La educación necesita un debate profundo y decente, no una riña ideológica y gremial constante que daña a los alumnos y a la sociedad
La OCDE y PISA han mostrado en incontables ocasiones cómo buena parte del esfuerzo económico del Estado en tan crucial materia se agota más en la estructura administrativa que en el usuario: se prioriza la cantidad de facultades sobre la calidad, por poner un ejemplo simbólico, disgregando un esfuerzo colectivo e impidiendo que la Universidad española cumpla el encargo que la sociedad le ha hecho. Algo que los rectores jamás reconocerán en público, pues supondría asumir la necesidad de cambiar por completo el modelo del que viven.
Desde las primeras etapas
Y lo mismo ocurre por abajo, con unos planes de estudio fragmentados, caprichosos y a menudo inútiles que subordinan el aprendizaje natural a la memorización y no enlazan, a menudo, ni con los hábitos ni con la estructura tecnológica con la que ya nacen y se forman las nuevas generaciones.
Si además el sistema de incorporación de profesores ha sido, durante décadas, muy desafortunado, la conclusión es obvia: la educación española no está a la altura de las necesidades del país, y ese debate no puede seguir enterrado en pugnas ideológicas ni consignas políticas ni conflictos gremiales que alejan las soluciones.

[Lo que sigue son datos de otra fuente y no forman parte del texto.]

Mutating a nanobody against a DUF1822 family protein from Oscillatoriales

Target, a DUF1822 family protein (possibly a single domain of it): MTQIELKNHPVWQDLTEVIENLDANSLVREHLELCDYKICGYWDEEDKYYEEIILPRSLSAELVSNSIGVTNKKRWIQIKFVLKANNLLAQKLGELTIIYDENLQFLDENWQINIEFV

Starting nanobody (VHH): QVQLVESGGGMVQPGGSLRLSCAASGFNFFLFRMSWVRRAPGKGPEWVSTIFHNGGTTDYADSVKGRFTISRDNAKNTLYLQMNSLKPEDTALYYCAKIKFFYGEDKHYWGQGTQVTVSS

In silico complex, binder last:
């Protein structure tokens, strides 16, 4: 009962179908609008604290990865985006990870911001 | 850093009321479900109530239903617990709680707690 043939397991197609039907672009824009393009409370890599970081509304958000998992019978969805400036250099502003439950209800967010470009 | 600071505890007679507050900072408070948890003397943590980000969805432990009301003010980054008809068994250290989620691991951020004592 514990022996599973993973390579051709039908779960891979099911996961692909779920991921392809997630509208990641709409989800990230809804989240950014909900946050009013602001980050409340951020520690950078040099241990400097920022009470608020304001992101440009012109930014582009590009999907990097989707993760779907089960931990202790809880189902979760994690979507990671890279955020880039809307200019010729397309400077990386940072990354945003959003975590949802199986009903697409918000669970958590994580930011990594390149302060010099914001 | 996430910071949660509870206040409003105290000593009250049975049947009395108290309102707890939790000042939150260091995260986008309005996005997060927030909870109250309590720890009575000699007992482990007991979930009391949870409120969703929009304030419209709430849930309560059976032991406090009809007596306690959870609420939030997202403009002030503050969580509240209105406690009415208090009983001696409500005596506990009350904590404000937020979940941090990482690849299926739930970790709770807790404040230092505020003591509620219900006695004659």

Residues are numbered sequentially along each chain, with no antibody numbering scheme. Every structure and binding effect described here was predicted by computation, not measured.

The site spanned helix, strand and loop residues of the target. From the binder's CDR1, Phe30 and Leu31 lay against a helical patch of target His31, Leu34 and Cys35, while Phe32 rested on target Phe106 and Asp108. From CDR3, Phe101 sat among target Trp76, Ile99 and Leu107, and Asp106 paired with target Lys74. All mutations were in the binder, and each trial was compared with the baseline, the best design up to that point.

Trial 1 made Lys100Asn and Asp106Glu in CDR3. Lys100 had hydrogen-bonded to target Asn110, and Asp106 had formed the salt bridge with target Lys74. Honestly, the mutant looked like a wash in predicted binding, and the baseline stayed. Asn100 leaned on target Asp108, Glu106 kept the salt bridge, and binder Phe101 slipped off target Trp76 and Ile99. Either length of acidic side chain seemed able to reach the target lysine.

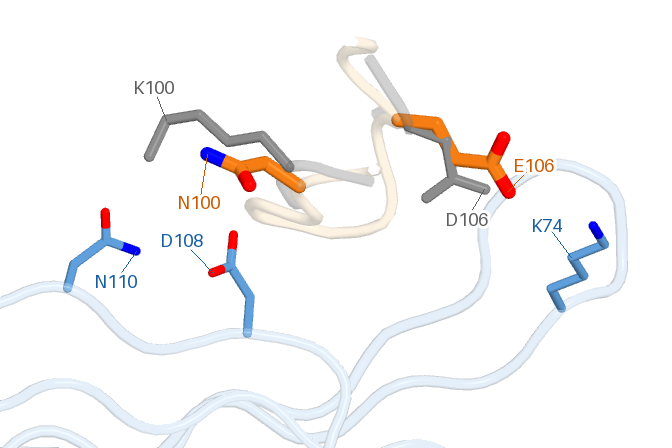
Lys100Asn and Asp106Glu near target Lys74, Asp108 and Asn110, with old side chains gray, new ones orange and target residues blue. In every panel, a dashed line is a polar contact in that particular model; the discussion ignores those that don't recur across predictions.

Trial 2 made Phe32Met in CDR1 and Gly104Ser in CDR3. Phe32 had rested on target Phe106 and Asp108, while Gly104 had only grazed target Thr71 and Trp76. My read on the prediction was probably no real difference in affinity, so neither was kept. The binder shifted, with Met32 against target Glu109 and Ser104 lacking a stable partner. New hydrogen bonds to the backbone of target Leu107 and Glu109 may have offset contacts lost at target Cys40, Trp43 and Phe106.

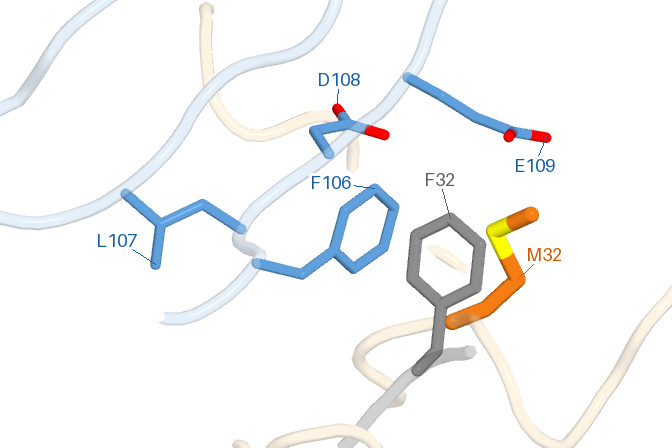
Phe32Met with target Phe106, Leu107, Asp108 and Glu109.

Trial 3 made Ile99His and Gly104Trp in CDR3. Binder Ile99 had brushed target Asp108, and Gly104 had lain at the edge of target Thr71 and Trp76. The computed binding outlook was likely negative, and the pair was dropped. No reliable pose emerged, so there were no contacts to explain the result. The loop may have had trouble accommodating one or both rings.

La nueva ministra de Educación, Isabel Celáa, ha de dar un paso al frente en ese sentido y asumir, con altura intelectual, la magnitud del reto, pues de él depende el futuro de España y las salidas de toda índole de nuestros jóvenes y niños. Y no es suscitando temas menores, por mucho impacto público que tengan, como se logra ese objetivo.
La concertada no es el problema
Tampoco alimentando la falsa polémica entre la escuela pública y la concertada, pues ésta coexiste y compite en todos los países civilizados con la anterior, haciendo que ambas convivan y compitan en favor de la ciudadanía. Pero si se hace, que se haga con rigor: asumir desde el Estado el servicio que brinda ese modelo educativo tendría un impacto económico en las arcas públicas que, simplemente, es ahora mismo inasumible.
Que pese a ello se lance la especie sólo demuestra la renuncia a abordar la cuestión de fondo y el empeño, una vez, en aplazar una misión que debería estar a la cabeza de las inquietudes del Gobierno. De éste y de cualquiera.